Puede haber muchas cosas qué decir o teorizar sobre la minuciosidad etimológica de Agamben, pero deseo contar una historia:
Érase una vez una niña a la que le encantaba jugar, pero era pésima en ello. Por más de que intentara o se esmerara, nunca fue buena en los juegos, sigue sin serlo. Sin embargo, lo que más disfrutaba en el mundo era vivir en esos universos lúdicos, aunque esto la hiriera de cierta forma pues no sabía ganar.
Entonces se dio cuenta pronto que jugar era tan divertido, pero tan divertido, que el punto no estaba en perder o ganar, sino en la acción misma de hacerlo, en la vitalidad (de nuevo Agamben) que se siente en esa espacialidad y temporalidad del estar-en-juego. Por eso tuvo el atrevimiento de inventarse una forma de jugar dentro de su juego favorito y, como bien se sabe, el juego requiere a una serie de otros, a los que pronto involucró en su juego dentro del juego.
El problema es que la niña no se dio cuenta que había tocado la fibra más profunda de la Matrix. Como el rito, el juego tampoco se puede profanar (dulce ironía de lo profano), porque las consecuencias son devastadoras. El jugar no es una acción aislada, sino que es el acto más estructural y delicado de la comunicación, pues a partir de él se forja sentido y, en consecuencia, todos los jugadores se revisten de sentido a través de él, al punto en el que, justo como en el sueño del Rey rojo, si se pierde el horizonte de significación del juego, sus jugadores pierden el suyo, es decir, su existencia desaparece o al menos se remueve.
Pero ella no entendía eso cuando todos los demás, los otros, aunque realmente los unos, reaccionaban con violencia hacia ella simplemente por su accionar en conjunto con los verdaderos otros que se atrevían a solo jugar dentro del juego. Ella se preguntaba en lágrimas por qué esto causaba tanto odio, tanta incomodidad, pues, después de todo, no afectaba la jugabilidad de nadie más. Ahora no era solo una perdedora, sino una paria del juego. Fue una lástima para ellos que la suerte estuviera de parte de ella, pero esa es otra historia.
Pasaron tantos años como vidas, ella no ha dejado de jugar, no podría hacerlo o moriría. Pero ahora le toca hacer su parte en el roleplay de niña grande, de esas que hacen cosas importantes.
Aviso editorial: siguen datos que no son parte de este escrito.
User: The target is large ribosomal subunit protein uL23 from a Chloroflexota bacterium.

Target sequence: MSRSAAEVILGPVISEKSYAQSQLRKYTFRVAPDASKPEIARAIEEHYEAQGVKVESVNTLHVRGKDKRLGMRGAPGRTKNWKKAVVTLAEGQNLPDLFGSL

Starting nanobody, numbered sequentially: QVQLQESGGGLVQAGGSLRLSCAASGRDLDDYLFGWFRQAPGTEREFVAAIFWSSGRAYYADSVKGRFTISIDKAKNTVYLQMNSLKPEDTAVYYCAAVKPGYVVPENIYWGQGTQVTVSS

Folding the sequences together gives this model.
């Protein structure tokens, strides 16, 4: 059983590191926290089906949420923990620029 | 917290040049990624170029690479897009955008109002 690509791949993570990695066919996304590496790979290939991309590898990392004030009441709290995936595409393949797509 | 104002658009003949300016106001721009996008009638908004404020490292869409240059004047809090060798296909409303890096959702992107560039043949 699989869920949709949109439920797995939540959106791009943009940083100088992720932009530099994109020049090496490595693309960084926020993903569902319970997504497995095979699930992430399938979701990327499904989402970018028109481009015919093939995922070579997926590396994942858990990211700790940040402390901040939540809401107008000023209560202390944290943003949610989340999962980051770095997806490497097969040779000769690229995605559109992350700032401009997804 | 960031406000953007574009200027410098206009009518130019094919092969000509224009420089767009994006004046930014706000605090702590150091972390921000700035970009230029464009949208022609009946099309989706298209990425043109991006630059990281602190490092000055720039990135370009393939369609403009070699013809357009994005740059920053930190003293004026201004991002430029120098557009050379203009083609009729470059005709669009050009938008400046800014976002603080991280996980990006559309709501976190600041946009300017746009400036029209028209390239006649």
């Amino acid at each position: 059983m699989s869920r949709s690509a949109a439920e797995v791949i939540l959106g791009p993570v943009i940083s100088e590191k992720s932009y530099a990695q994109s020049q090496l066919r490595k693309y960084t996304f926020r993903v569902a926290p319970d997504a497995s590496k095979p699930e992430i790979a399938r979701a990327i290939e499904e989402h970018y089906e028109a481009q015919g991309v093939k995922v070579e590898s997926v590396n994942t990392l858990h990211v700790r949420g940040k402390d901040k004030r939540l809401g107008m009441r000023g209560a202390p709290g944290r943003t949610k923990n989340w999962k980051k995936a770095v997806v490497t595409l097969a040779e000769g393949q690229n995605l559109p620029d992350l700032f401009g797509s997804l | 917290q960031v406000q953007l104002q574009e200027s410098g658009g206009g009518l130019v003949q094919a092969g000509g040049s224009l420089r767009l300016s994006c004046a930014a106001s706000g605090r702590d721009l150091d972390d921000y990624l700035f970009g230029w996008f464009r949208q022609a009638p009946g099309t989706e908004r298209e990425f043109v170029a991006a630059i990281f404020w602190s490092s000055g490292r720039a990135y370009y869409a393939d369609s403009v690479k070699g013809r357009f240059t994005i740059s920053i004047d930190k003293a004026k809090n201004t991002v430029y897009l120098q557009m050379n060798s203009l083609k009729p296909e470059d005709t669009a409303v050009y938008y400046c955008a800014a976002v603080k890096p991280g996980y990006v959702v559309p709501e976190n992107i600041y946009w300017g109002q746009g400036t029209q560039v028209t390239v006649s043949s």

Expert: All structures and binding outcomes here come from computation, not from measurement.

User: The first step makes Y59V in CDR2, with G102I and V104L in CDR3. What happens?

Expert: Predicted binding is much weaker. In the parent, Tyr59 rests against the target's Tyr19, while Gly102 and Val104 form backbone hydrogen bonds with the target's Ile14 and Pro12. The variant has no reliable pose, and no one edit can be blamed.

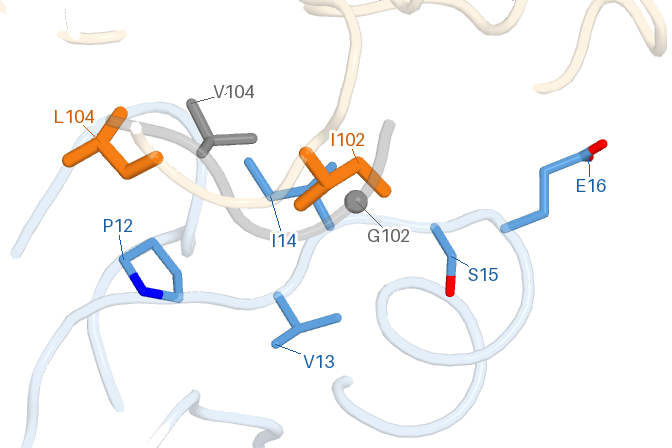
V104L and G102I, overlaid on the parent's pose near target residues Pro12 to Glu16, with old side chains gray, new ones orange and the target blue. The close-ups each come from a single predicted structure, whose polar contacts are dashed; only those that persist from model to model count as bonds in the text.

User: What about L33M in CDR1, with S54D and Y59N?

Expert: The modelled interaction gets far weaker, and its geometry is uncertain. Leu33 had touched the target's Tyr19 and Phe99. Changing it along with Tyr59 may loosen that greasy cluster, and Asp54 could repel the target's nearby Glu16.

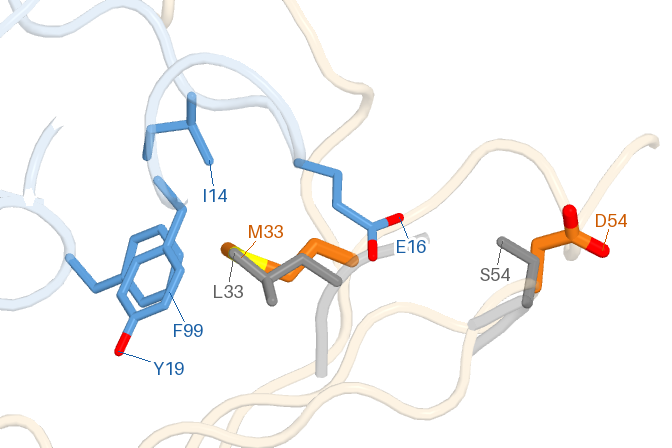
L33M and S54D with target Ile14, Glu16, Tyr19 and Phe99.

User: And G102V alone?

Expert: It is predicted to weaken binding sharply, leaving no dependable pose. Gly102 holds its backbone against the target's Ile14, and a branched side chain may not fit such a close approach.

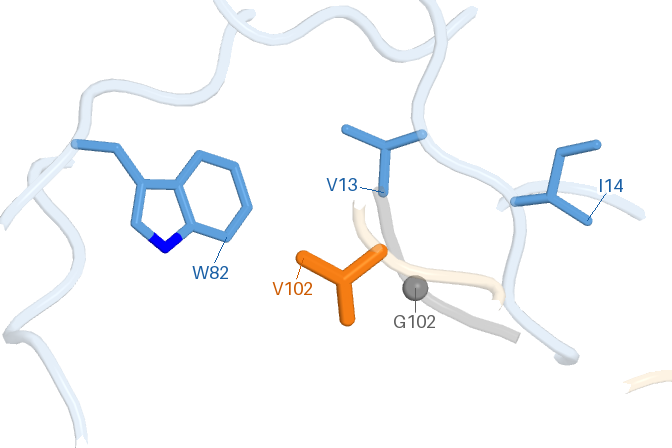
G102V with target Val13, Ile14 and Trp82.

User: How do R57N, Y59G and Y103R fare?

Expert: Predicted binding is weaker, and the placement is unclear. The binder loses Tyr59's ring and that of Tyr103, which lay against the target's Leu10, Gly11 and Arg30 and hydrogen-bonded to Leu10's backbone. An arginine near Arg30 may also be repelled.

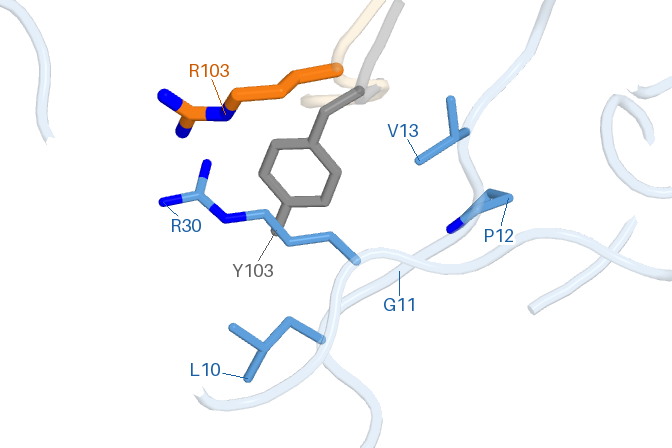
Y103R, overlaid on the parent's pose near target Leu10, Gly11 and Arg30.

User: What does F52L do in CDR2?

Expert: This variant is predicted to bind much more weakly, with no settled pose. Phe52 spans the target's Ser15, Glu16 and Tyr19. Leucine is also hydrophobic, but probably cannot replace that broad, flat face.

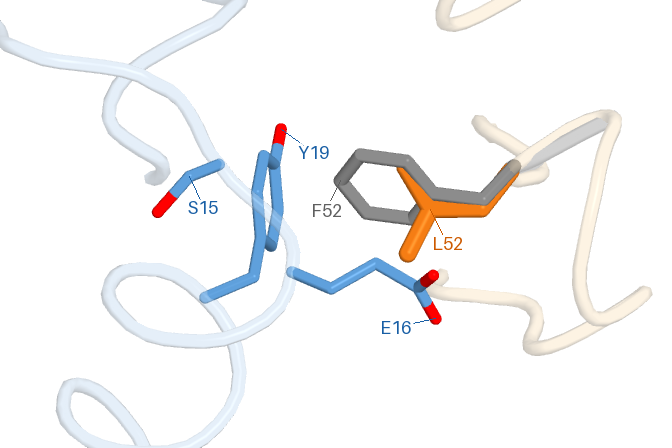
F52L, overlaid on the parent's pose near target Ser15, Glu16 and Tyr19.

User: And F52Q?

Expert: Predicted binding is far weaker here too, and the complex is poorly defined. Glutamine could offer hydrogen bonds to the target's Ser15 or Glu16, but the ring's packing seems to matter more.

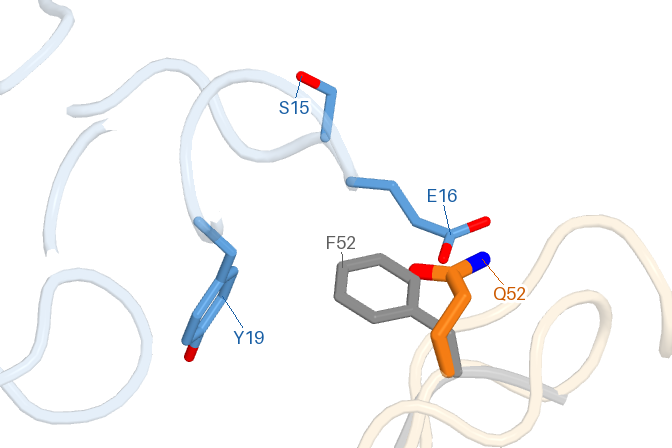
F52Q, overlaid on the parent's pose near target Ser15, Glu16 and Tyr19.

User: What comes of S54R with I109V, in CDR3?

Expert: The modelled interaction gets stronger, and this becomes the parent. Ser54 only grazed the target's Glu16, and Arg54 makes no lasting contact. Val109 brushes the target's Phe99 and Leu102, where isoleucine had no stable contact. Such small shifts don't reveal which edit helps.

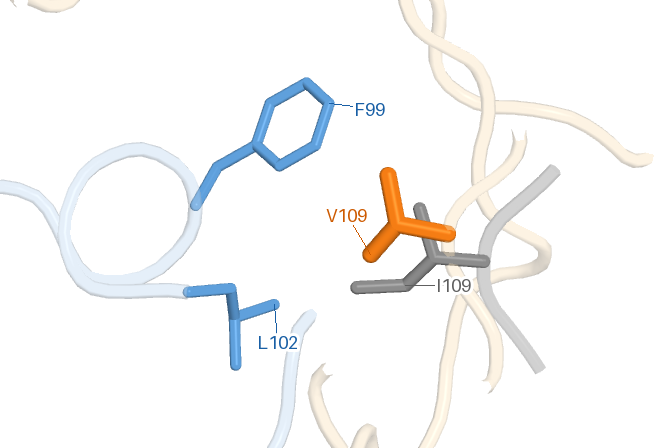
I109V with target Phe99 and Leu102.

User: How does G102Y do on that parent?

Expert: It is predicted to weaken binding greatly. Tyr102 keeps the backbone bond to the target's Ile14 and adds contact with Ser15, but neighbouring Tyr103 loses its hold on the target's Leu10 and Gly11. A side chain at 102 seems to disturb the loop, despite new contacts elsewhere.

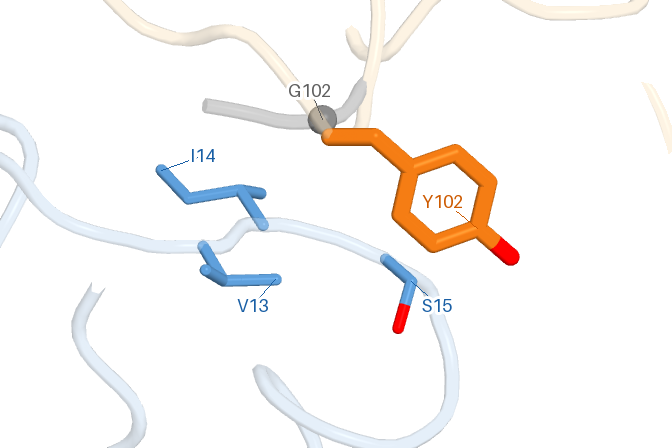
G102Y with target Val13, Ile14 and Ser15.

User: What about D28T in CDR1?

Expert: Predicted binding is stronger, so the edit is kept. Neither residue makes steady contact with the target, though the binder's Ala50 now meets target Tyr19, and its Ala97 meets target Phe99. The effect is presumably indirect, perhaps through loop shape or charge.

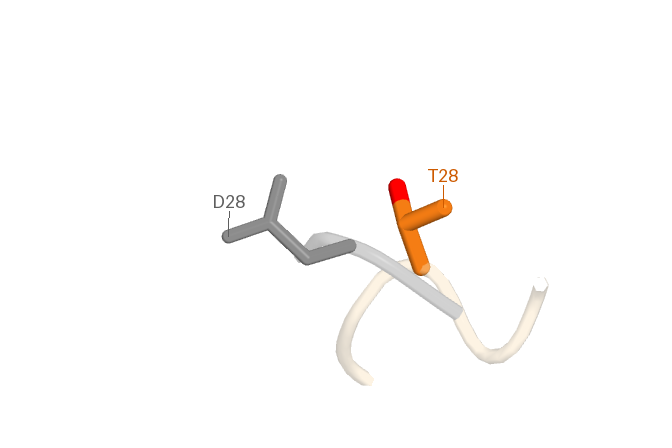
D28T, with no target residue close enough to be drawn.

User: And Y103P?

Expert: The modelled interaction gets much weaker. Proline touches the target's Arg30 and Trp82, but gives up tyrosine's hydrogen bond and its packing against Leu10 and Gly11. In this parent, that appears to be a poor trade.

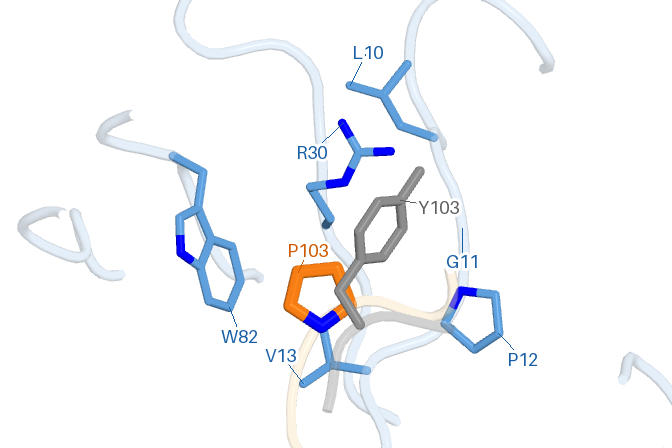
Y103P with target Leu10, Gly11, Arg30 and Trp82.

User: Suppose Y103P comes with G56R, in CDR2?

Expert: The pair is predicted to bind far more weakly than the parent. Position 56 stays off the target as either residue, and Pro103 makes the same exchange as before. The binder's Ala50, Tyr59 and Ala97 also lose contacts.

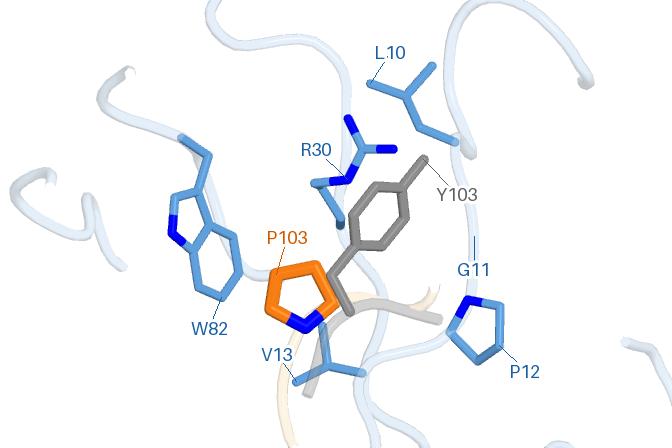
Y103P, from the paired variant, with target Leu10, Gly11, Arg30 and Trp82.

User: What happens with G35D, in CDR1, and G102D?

Y por eso lee y mira el mundo, y de tanto mirar encontró a otra niña grande, de esas que hacen cosas tremendamente importantes y de pronto, al mirar un poco más de cerca, se dio cuenta de que hace algo muy familiar…
Resulta que esa otra niña grande e importante también juega, pero no solo juega, sino que juega dentro de un juego y a eso se atrevió a llamarle arte.
Al fin todo tiene sentido, porque la niña que ama jugar aunque siempre pierda fue la misma que en una clase de arte se atrevió a citar la juguetona canción de Pinocho, pues solo quiere comer golosinas y gozar.
Jamás ganará ni como jugadora ni como artista, pero al menos jugará dentro del juego y ya sabemos que la moraleja es que esto, de cierta forma, desestabiliza o desaparece el mundo.